Davy Larmour

Personal information
- Nationality: British/Irish
- Born: David Larmour 2 April 1949 (age 77) Belfast, Northern Ireland
- Height: 5 ft 3 in (160 cm)
- Weight: Flyweight, bantamweight

Boxing career

Boxing record
- Total fights: 18
- Wins: 11
- Win by KO: 3
- Losses: 7

Medal record
| Bronze medal – third place | 1970 Commonwealth Games | (flyweight) |
| Gold medal – first place | 1974 Commonwealth Games | (flyweight) |

= Davy Larmour (boxer) =

Northern Irish boxer (born 1949)

David Larmour (born 2 April 1949) is a former boxer from Northern Ireland who as an amateur won a Commonwealth Games gold medal in 1974 and competed at the 1976 Summer Olympics, and as a professional won the British bantamweight title in 1983.

==Amateur career==
Born in the Shankill Road area of Belfast, Larmour boxed out of the Albert Foundry Boxing Club. He won a bronze medal at flyweight at the 1970 Commonwealth Games. After being beaten in the National Senior final in both 1971 and 1972 by Neil McLaughlin, he won the 1973 Irish flyweight championship with a win over Brendan Dunne. He went on to represent Ireland in November 1973 against Romania. In August 1974 he represented Ireland at the World Amateur Boxing Championships in Havana, Cuba, losing in the first round to eventual bronze medalist Constantin Gruiescu.

Larmour represented Northern Ireland at the 1974 British Commonwealth Games in Christchurch, beating Chandra Narayanan of India in the flyweight final to take the gold medal. He represented Ireland at the 1975 European Championships in Poland, reaching the flyweight quarter-final where he lost to Charlie Magri of Great Britain.

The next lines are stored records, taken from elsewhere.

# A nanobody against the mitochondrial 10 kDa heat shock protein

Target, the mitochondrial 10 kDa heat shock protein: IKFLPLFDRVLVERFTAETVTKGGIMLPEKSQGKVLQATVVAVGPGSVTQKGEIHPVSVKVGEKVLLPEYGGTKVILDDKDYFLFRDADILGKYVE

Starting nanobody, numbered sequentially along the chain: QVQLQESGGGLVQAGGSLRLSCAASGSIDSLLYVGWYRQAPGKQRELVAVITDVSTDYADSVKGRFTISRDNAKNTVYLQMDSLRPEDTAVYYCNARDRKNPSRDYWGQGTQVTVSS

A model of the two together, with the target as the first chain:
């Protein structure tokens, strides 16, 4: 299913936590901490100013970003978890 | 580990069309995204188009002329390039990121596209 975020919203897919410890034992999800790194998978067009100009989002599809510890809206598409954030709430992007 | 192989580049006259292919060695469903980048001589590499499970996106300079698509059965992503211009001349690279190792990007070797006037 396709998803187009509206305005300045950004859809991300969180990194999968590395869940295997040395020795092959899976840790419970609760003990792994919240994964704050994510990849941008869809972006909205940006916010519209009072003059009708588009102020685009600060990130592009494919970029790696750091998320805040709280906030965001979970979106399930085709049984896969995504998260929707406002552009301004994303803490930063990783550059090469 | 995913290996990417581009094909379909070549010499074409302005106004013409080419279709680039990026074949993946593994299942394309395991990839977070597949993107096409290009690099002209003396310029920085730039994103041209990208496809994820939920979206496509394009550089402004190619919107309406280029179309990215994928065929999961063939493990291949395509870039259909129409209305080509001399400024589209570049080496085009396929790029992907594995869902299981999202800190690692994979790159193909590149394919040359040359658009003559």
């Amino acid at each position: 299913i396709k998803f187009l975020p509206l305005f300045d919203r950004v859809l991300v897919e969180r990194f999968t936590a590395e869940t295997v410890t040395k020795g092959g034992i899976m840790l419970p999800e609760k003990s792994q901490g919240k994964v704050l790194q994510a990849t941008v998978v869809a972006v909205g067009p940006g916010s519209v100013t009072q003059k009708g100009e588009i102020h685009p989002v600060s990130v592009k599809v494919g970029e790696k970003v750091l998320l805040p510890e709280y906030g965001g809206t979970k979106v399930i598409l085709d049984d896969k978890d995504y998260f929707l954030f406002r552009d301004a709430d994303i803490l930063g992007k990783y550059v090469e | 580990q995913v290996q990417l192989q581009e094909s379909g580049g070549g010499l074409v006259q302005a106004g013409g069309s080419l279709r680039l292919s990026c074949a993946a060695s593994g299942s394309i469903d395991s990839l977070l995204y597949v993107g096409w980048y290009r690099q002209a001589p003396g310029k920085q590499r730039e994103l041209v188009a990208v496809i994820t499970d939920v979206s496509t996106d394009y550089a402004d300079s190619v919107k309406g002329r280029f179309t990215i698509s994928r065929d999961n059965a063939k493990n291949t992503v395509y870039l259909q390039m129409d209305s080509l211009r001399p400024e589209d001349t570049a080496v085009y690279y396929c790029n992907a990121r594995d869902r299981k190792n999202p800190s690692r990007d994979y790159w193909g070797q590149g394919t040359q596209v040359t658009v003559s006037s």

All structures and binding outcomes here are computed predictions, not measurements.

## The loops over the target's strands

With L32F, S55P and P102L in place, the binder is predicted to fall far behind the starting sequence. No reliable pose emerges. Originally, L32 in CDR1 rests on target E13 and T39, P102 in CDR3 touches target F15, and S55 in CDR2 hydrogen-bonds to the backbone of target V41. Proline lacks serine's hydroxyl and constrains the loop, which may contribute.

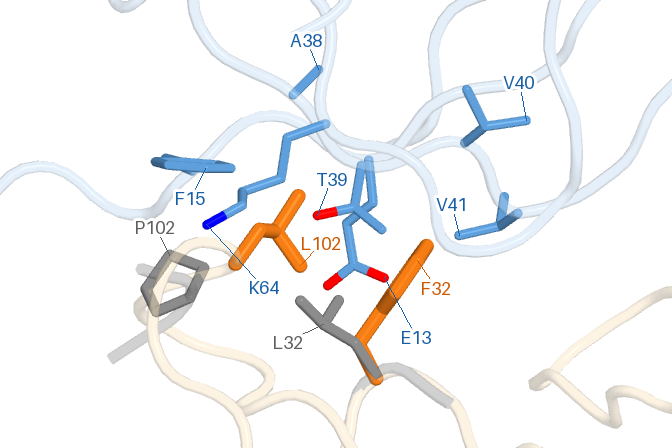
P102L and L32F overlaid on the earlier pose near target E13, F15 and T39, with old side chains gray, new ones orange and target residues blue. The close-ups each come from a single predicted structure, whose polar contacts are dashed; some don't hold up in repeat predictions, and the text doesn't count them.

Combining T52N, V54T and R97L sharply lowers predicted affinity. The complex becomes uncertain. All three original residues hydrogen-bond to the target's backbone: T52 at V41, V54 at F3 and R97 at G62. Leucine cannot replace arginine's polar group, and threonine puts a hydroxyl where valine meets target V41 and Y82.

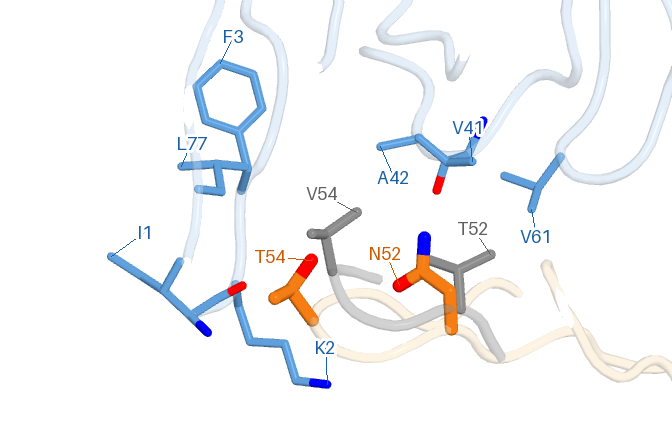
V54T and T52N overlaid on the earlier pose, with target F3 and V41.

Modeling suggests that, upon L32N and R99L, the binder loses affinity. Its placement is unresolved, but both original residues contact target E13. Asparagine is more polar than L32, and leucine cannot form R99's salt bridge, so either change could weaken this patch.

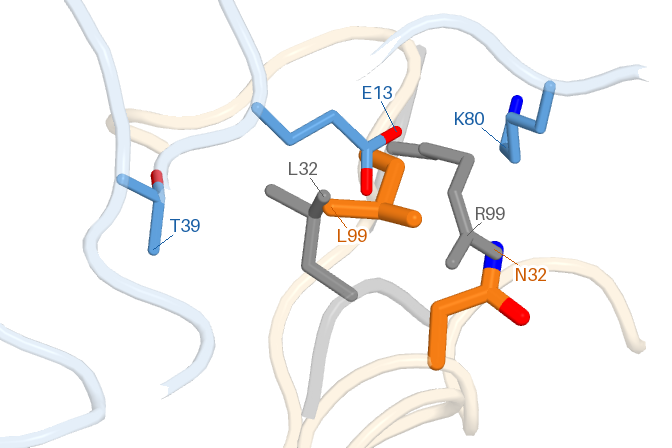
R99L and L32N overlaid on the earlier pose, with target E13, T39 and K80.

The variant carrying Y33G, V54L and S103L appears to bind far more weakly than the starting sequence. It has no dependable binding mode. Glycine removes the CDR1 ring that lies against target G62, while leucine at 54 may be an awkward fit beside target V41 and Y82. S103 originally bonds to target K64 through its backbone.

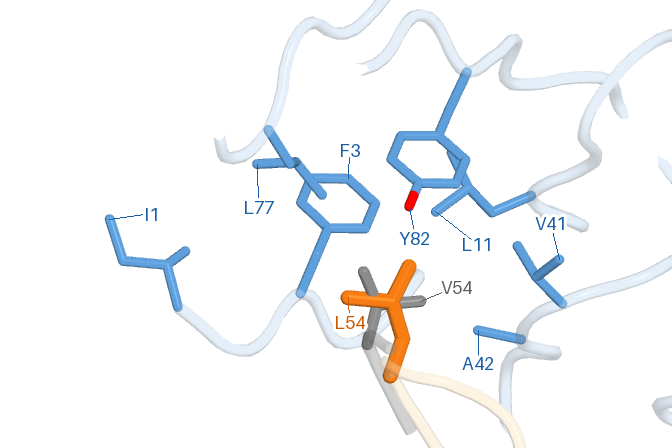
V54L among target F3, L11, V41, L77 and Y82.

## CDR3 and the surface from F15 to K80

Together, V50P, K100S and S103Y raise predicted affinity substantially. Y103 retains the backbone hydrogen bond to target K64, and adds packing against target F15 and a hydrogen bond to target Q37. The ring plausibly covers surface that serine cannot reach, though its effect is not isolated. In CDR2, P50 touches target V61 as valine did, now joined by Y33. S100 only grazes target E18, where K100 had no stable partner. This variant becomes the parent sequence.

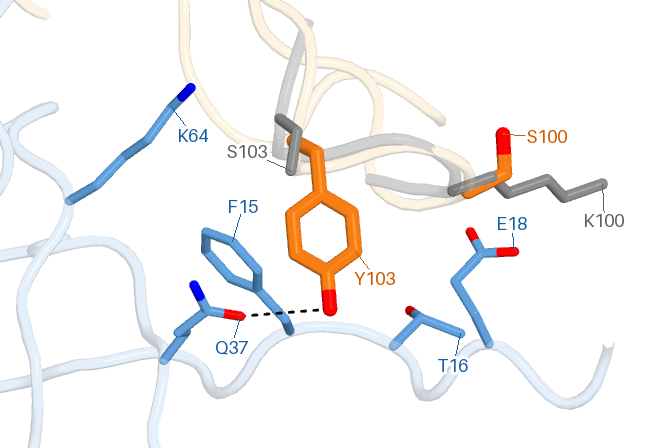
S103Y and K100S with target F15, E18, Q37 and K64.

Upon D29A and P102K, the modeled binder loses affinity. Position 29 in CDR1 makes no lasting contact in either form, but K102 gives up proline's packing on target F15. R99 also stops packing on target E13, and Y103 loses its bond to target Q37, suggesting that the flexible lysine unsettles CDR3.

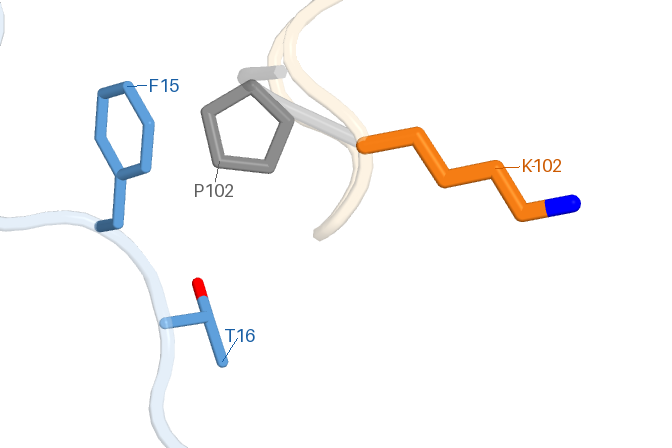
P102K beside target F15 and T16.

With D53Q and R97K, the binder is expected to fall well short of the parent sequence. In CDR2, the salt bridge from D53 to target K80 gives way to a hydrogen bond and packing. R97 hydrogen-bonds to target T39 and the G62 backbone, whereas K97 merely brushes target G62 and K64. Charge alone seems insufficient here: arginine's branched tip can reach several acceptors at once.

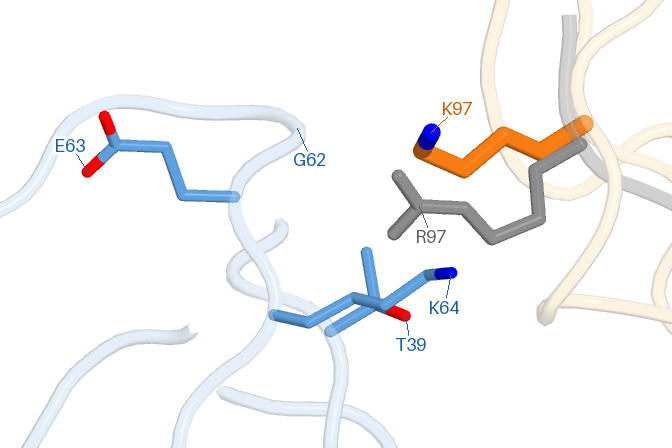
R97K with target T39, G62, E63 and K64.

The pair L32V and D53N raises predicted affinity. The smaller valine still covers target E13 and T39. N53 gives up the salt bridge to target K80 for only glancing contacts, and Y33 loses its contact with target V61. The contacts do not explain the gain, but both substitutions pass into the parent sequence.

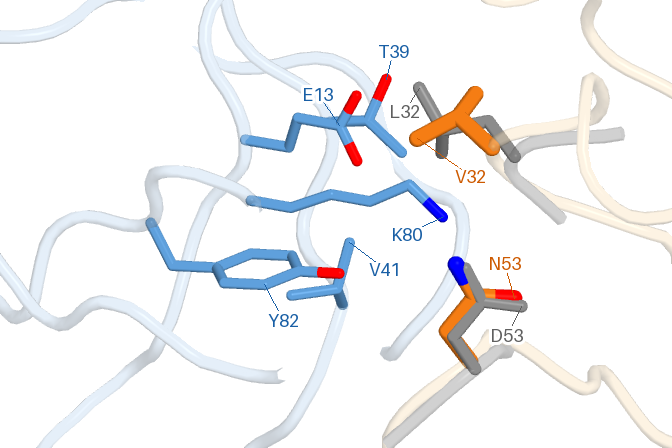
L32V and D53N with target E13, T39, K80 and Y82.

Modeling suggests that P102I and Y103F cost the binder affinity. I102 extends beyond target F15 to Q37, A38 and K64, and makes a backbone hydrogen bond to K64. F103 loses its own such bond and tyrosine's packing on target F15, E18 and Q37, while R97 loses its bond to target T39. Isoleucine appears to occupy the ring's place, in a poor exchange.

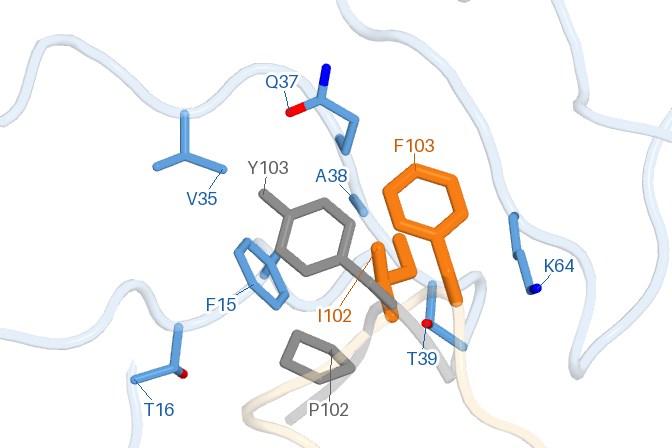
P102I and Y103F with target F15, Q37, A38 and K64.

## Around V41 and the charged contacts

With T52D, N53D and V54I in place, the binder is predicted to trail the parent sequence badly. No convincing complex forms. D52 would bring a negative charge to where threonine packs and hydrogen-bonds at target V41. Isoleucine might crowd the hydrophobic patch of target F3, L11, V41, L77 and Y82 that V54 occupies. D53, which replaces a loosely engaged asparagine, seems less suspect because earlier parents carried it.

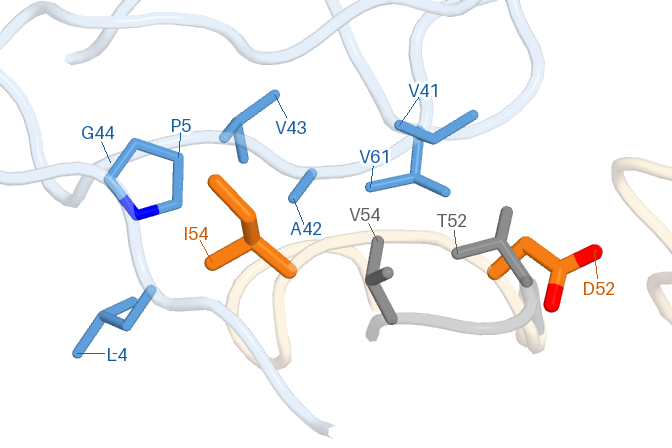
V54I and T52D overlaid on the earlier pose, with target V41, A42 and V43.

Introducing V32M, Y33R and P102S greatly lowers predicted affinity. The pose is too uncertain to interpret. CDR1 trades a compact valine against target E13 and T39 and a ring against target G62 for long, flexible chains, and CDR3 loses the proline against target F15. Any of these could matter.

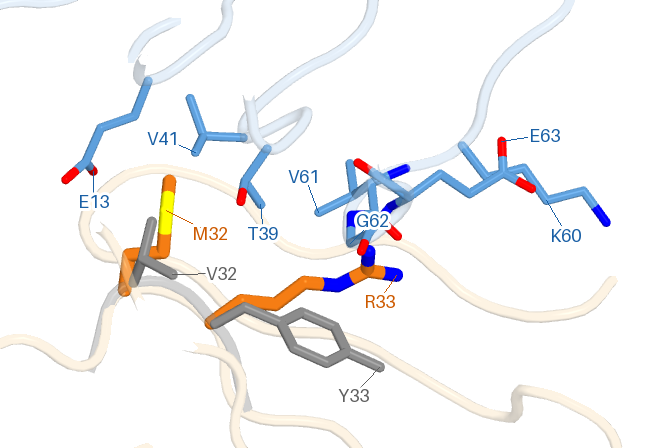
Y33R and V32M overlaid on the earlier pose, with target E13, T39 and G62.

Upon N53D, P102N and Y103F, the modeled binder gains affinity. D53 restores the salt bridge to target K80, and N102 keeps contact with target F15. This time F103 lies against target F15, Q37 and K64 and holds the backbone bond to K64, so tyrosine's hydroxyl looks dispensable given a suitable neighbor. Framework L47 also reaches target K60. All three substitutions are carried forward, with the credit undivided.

Larmour beat Tony Noonan in the Irish National Senior flyweight final in 1976, earning a place at the 1976 Summer Olympics in Montreal. With many African countries boycotting the games, Larmour got byes in the first two rounds, losing in the quarter final to eventual gold medalist Leo Randolph of the USA.

==Professional career==
After the Montreal Olympics, Larmour made the decision to turn professional, making his pro debut in July 1977 with a first-round knockout of Jimmy Bott. He was stopped in his next two fights (by John Feeney and George Sutton) before beating Alan Oag (via disqualification) in May 1978. In June he was stopped in the seventh round by Johnny Owen.

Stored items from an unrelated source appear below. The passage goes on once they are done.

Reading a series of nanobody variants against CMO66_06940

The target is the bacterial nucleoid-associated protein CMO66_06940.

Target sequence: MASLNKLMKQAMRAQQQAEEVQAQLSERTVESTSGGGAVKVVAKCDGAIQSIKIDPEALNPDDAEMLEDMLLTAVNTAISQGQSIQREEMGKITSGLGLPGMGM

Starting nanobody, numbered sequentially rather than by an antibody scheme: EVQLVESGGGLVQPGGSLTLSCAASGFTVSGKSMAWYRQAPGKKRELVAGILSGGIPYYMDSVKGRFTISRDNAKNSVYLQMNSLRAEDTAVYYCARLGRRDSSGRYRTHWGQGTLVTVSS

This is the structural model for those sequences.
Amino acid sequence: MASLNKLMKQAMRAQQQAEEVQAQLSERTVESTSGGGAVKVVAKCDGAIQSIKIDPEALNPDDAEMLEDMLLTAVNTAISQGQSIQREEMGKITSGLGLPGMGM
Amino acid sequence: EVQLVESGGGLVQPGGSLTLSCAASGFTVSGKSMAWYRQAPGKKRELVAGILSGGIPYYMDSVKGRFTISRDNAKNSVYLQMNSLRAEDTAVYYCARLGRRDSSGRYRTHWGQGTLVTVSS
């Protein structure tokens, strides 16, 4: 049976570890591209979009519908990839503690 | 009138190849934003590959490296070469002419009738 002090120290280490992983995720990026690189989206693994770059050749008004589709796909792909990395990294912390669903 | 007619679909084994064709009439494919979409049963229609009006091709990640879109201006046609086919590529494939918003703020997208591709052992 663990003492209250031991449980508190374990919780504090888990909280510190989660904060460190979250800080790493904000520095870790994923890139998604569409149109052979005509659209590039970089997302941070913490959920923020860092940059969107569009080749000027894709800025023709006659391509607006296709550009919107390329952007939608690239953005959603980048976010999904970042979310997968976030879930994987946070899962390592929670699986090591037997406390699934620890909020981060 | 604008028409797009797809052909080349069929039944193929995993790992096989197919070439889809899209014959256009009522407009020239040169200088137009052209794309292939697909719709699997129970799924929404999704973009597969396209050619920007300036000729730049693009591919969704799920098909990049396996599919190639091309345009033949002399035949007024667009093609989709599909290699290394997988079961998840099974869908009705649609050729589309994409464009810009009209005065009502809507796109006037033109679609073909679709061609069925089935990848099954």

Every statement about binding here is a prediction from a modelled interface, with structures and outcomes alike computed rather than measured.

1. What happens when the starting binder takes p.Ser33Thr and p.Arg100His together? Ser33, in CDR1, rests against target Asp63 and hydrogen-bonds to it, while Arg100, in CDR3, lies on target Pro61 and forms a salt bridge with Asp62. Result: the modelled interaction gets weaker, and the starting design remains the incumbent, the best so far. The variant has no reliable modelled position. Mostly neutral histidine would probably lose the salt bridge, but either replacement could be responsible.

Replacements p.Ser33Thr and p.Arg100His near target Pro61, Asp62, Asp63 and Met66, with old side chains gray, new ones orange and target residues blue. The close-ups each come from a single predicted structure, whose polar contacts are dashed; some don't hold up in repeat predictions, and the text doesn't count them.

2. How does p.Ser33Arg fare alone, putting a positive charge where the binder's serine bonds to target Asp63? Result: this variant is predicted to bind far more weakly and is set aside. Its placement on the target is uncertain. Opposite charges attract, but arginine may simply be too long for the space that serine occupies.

In October 1978 he successfully challenged for Neil McLaughlin's BBBofC Northern Ireland Area bantamweight title, beating the defending champion on points. He won his next five fights before losing to Steve Sims on points in September 1980.

In March 1981 he faced Dave Smith in a final eliminator for the British title, but lost by a single point. After beating Ivor Jones in April 1982 he faced Hugh Russell in October in another British title final eliminator, with the Northern Ireland Area title and the Irish title also at stake. Larmour again lost by a single point over the twelve rounds.

After Russell had taken the British title from Feeney, in March 1983 his first defence was against Larmour. This time, having put Russell down in the fifth round, Larmour took the decision to become British and Northern Ireland Area bantamweight champion. Larmour made one defence of the title, losing it to Feeney in November 1983. He subsequently retired from boxing.

==Legacy==
Larmour has participated in talks to schoolchildren in Northern Ireland, discussing his career and how boxing can help break down sectarian divisions. He is commemorated, along with Jimmy Warnock and Tommy Armour, on the 'Shankill Road Boxing' mural on Hopewell Crescent in his native area of Belfast.